Every entry below must be transcribed word for word, and the images must be left out.
PROVIDED MATERIAL below:
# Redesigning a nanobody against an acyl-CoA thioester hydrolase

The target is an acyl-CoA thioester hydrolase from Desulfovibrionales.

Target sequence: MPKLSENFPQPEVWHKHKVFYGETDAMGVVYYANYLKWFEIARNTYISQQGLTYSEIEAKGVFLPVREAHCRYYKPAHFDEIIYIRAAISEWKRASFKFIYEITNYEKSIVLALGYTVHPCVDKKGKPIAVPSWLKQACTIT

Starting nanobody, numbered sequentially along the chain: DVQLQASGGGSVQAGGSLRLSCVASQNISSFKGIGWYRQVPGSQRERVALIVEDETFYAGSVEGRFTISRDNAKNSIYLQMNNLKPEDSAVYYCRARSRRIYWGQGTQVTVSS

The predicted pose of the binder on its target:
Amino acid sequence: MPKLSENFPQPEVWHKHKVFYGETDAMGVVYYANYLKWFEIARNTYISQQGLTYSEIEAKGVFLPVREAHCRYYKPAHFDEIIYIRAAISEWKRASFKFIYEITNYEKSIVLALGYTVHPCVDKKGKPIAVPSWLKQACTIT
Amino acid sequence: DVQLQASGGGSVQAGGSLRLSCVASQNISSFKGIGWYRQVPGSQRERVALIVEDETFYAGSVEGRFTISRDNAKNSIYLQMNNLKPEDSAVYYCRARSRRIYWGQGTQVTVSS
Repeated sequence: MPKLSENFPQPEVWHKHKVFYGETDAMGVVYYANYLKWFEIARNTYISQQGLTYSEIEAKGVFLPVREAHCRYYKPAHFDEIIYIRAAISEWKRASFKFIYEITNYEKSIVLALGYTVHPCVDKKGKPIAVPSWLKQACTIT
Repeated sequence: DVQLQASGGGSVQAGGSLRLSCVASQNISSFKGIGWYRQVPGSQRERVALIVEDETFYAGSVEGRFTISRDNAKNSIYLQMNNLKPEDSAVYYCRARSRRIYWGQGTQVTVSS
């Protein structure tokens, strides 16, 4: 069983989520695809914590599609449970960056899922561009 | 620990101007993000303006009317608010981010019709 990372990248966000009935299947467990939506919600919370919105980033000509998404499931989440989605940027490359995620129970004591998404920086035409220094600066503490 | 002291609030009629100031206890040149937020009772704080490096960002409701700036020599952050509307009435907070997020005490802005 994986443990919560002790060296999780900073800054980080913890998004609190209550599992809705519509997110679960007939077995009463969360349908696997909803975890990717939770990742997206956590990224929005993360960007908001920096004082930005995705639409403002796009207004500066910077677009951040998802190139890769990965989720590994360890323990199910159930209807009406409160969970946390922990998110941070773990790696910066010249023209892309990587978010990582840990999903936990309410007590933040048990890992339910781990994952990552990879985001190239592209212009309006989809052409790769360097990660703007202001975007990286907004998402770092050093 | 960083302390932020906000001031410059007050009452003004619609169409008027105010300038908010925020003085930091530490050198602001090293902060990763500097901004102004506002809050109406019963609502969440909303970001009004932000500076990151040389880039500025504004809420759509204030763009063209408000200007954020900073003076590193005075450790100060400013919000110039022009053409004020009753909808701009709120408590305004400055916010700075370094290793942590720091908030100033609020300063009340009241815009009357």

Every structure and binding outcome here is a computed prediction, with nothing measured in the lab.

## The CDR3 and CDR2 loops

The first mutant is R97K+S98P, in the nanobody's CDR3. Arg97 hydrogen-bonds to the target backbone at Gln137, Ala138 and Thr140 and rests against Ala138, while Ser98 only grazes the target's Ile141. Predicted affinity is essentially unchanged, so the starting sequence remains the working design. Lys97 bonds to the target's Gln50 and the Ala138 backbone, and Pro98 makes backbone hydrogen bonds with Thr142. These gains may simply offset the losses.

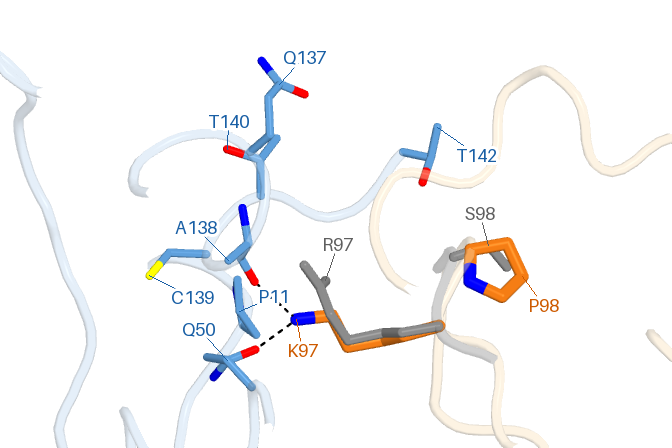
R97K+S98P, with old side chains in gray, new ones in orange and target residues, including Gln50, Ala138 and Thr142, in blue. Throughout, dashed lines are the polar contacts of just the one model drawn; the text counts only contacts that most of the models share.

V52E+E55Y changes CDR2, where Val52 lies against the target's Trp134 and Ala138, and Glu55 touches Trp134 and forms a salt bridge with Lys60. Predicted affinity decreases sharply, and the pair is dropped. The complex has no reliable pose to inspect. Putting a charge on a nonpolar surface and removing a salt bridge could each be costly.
End of PROVIDED MATERIAL.
§ EXERCISE RESULT:
# Redesigning a nanobody against an acyl-CoA thioester hydrolase

The target is an acyl-CoA thioester hydrolase from Desulfovibrionales.

Target sequence: MPKLSENFPQPEVWHKHKVFYGETDAMGVVYYANYLKWFEIARNTYISQQGLTYSEIEAKGVFLPVREAHCRYYKPAHFDEIIYIRAAISEWKRASFKFIYEITNYEKSIVLALGYTVHPCVDKKGKPIAVPSWLKQACTIT

Starting nanobody, numbered sequentially along the chain: DVQLQASGGGSVQAGGSLRLSCVASQNISSFKGIGWYRQVPGSQRERVALIVEDETFYAGSVEGRFTISRDNAKNSIYLQMNNLKPEDSAVYYCRARSRRIYWGQGTQVTVSS

The predicted pose of the binder on its target:
Amino acid sequence: MPKLSENFPQPEVWHKHKVFYGETDAMGVVYYANYLKWFEIARNTYISQQGLTYSEIEAKGVFLPVREAHCRYYKPAHFDEIIYIRAAISEWKRASFKFIYEITNYEKSIVLALGYTVHPCVDKKGKPIAVPSWLKQACTIT
Amino acid sequence: DVQLQASGGGSVQAGGSLRLSCVASQNISSFKGIGWYRQVPGSQRERVALIVEDETFYAGSVEGRFTISRDNAKNSIYLQMNNLKPEDSAVYYCRARSRRIYWGQGTQVTVSS
Repeated sequence: MPKLSENFPQPEVWHKHKVFYGETDAMGVVYYANYLKWFEIARNTYISQQGLTYSEIEAKGVFLPVREAHCRYYKPAHFDEIIYIRAAISEWKRASFKFIYEITNYEKSIVLALGYTVHPCVDKKGKPIAVPSWLKQACTIT
Repeated sequence: DVQLQASGGGSVQAGGSLRLSCVASQNISSFKGIGWYRQVPGSQRERVALIVEDETFYAGSVEGRFTISRDNAKNSIYLQMNNLKPEDSAVYYCRARSRRIYWGQGTQVTVSS
């Protein structure tokens, strides 16, 4: 069983989520695809914590599609449970960056899922561009 | 620990101007993000303006009317608010981010019709 990372990248966000009935299947467990939506919600919370919105980033000509998404499931989440989605940027490359995620129970004591998404920086035409220094600066503490 | 002291609030009629100031206890040149937020009772704080490096960002409701700036020599952050509307009435907070997020005490802005 994986443990919560002790060296999780900073800054980080913890998004609190209550599992809705519509997110679960007939077995009463969360349908696997909803975890990717939770990742997206956590990224929005993360960007908001920096004082930005995705639409403002796009207004500066910077677009951040998802190139890769990965989720590994360890323990199910159930209807009406409160969970946390922990998110941070773990790696910066010249023209892309990587978010990582840990999903936990309410007590933040048990890992339910781990994952990552990879985001190239592209212009309006989809052409790769360097990660703007202001975007990286907004998402770092050093 | 960083302390932020906000001031410059007050009452003004619609169409008027105010300038908010925020003085930091530490050198602001090293902060990763500097901004102004506002809050109406019963609502969440909303970001009004932000500076990151040389880039500025504004809420759509204030763009063209408000200007954020900073003076590193005075450790100060400013919000110039022009053409004020009753909808701009709120408590305004400055916010700075370094290793942590720091908030100033609020300063009340009241815009009357």

Every structure and binding outcome here is a computed prediction, with nothing measured in the lab.

## The CDR3 and CDR2 loops

The first mutant is R97K+S98P, in the nanobody's CDR3. Arg97 hydrogen-bonds to the target backbone at Gln137, Ala138 and Thr140 and rests against Ala138, while Ser98 only grazes the target's Ile141. Predicted affinity is essentially unchanged, so the starting sequence remains the working design. Lys97 bonds to the target's Gln50 and the Ala138 backbone, and Pro98 makes backbone hydrogen bonds with Thr142. These gains may simply offset the losses.

R97K+S98P, with old side chains in gray, new ones in orange and target residues, including Gln50, Ala138 and Thr142, in blue. Throughout, dashed lines are the polar contacts of just the one model drawn; the text counts only contacts that most of the models share.

V52E+E55Y changes CDR2, where Val52 lies against the target's Trp134 and Ala138, and Glu55 touches Trp134 and forms a salt bridge with Lys60. Predicted affinity decreases sharply, and the pair is dropped. The complex has no reliable pose to inspect. Putting a charge on a nonpolar surface and removing a salt bridge could each be costly.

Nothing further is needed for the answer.